Consult survivors of children’s home before it becomes creative hub, says TD

The transfer of ownership of the former St Anne’s Children’s Home in Lenaboy Castle, at Taylor’s Hill, from the Sisters of Mercy to the Galway City Council, has been agreed. However, there have been calls for an increased level of consultation with the people who resided there when it was a children’s home so that the sensitive history of the building can be recognised in its new use.

The transfer, which was announced at Monday’s meeting of the Galway City Council, will see the local authority take on Lenaboy Castle and develop it as a Children and Young People’s Creative and Cultural Hub to “support, nurture, and encourage the creation of cultural and artistic work with and for children and young people”.

City Hall has been in discussion with the Sisters of Mercy, Western Province, in recent years about the possible future use of Lenaboy Castle. The building, on lands between Taylor’s Hill and Rosary Lane, had previously been used variously as an orphanage, a children’s home, and a social care centre for children and adolescents under the name ‘St Anne’s’ by the Sisters of Mercy and latterly by the Western Health Board/HSE West.

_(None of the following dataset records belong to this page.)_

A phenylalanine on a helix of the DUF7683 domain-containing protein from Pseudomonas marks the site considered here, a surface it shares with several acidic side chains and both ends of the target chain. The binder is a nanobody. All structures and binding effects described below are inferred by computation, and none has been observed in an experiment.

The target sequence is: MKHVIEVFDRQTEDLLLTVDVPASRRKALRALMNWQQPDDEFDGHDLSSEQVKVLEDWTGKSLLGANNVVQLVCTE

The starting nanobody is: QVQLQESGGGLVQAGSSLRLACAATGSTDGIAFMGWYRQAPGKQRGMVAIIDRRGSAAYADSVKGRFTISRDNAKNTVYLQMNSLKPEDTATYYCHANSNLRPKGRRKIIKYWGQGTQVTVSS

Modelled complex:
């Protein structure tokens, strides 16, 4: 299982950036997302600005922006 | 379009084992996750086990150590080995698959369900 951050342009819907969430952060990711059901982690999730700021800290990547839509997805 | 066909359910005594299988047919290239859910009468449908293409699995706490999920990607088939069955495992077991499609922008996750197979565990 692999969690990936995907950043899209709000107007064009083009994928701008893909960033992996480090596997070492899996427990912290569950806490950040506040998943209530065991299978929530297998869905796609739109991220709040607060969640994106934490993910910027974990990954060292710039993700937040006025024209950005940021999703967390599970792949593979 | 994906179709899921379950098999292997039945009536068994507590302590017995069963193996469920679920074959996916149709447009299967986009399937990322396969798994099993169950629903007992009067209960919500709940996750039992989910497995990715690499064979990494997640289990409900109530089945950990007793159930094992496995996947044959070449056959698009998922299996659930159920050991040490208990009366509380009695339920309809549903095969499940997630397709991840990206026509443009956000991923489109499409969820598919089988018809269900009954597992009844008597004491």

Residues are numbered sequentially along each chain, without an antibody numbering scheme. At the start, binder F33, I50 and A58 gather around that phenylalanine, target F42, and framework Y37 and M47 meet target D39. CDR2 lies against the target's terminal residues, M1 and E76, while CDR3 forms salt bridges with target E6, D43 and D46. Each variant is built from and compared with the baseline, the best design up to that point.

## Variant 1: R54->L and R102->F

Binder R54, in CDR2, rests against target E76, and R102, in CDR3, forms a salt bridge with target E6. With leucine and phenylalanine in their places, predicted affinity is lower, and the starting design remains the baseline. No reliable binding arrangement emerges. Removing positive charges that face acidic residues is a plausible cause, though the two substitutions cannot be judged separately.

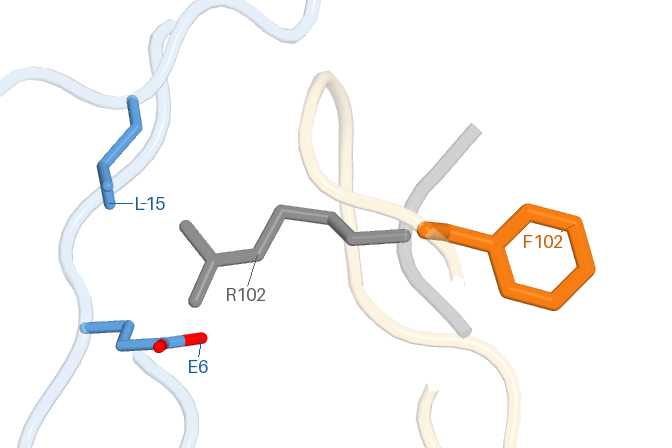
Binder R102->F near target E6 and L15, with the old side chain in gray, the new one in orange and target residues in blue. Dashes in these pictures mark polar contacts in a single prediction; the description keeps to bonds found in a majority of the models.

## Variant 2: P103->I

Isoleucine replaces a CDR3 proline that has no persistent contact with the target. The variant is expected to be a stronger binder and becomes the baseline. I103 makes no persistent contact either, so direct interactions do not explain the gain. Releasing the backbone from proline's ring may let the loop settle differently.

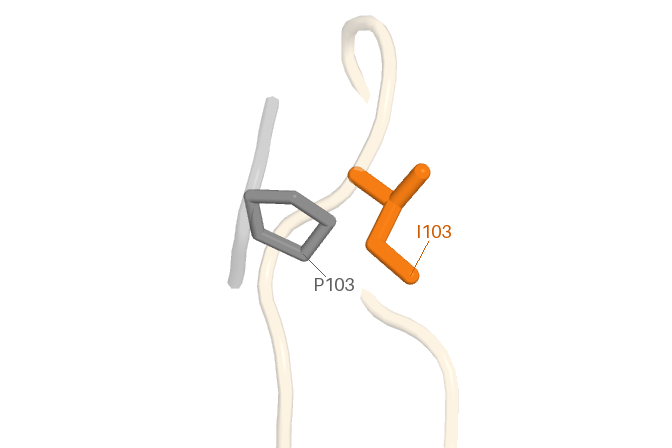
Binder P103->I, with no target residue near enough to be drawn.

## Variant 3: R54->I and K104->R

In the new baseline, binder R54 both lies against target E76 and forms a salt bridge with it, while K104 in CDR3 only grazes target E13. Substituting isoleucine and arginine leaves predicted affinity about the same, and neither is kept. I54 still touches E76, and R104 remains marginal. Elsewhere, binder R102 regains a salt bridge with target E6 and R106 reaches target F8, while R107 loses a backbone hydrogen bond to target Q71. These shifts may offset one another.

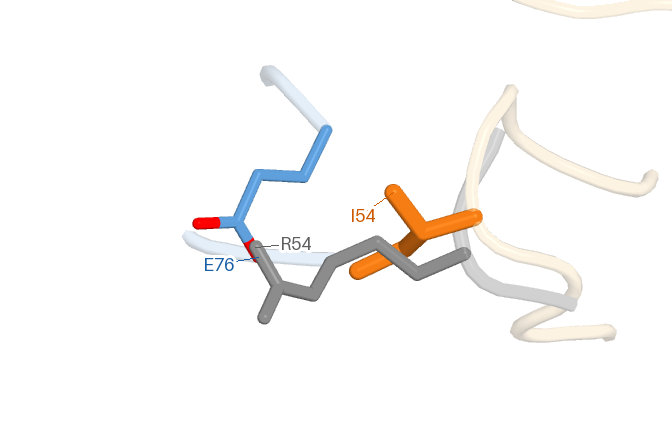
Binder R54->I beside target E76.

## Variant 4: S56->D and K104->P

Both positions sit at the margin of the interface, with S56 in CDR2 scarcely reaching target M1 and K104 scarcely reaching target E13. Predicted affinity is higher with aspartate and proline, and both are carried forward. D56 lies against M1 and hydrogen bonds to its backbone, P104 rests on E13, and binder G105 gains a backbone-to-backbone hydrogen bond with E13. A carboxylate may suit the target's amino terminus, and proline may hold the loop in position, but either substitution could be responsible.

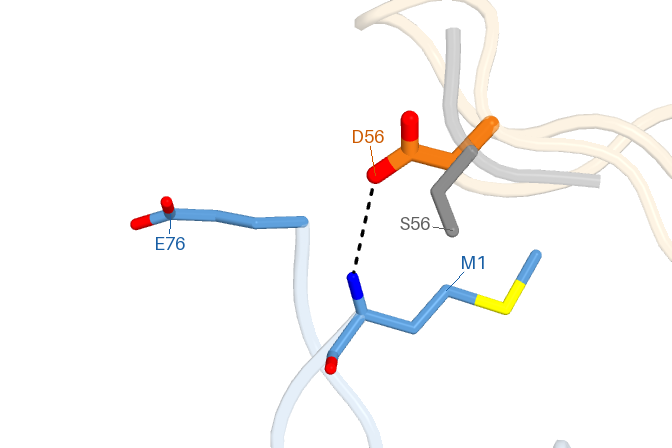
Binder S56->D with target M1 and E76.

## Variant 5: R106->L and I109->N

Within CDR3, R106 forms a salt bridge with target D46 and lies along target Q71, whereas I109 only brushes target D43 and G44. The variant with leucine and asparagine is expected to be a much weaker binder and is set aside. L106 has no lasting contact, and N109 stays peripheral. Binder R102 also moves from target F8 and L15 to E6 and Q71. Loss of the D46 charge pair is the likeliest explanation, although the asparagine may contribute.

At Monday’s meeting, councillors were informed that a ‘Heads of Agreement’ is currently being finalised between the Sisters of Mercy and City Hall to transfer the ownership of Lenaboy Castle. In addition, the sisters will transfer €750,000 to the council for the purposes of renovation and development of the property.

In a statement, City Hall said: “Considering the history of the building, particularly through most of the 20th Century, it is considered by both the Sisters of Mercy and Galway City Council more than fitting and appropriate that Lenaboy Castle will become a hub to nurture, support and involve children and young people in the expression of their imaginations and dreams.”

The chief executive, Brendan McGrath, has had preliminary discussions with a number of organisations including Baboró International Arts Festival for Children, Branar, Téatar do Pháistí, Galway Community Circus, and others working in the realm of children’s creativity, about the development. It is understood all have been “enthusiastically supportive”.

Speaking after the meeting, City Hall CEO Brendan McGrath said: “This is a significant, positive development. It advances Galway’s ambition as a sustainable, cultural force; it recognises the place of children at the heart of our development as a city and will meet the needs of children and young people to have supportive, imaginative, nurturing experiences in a creative space.”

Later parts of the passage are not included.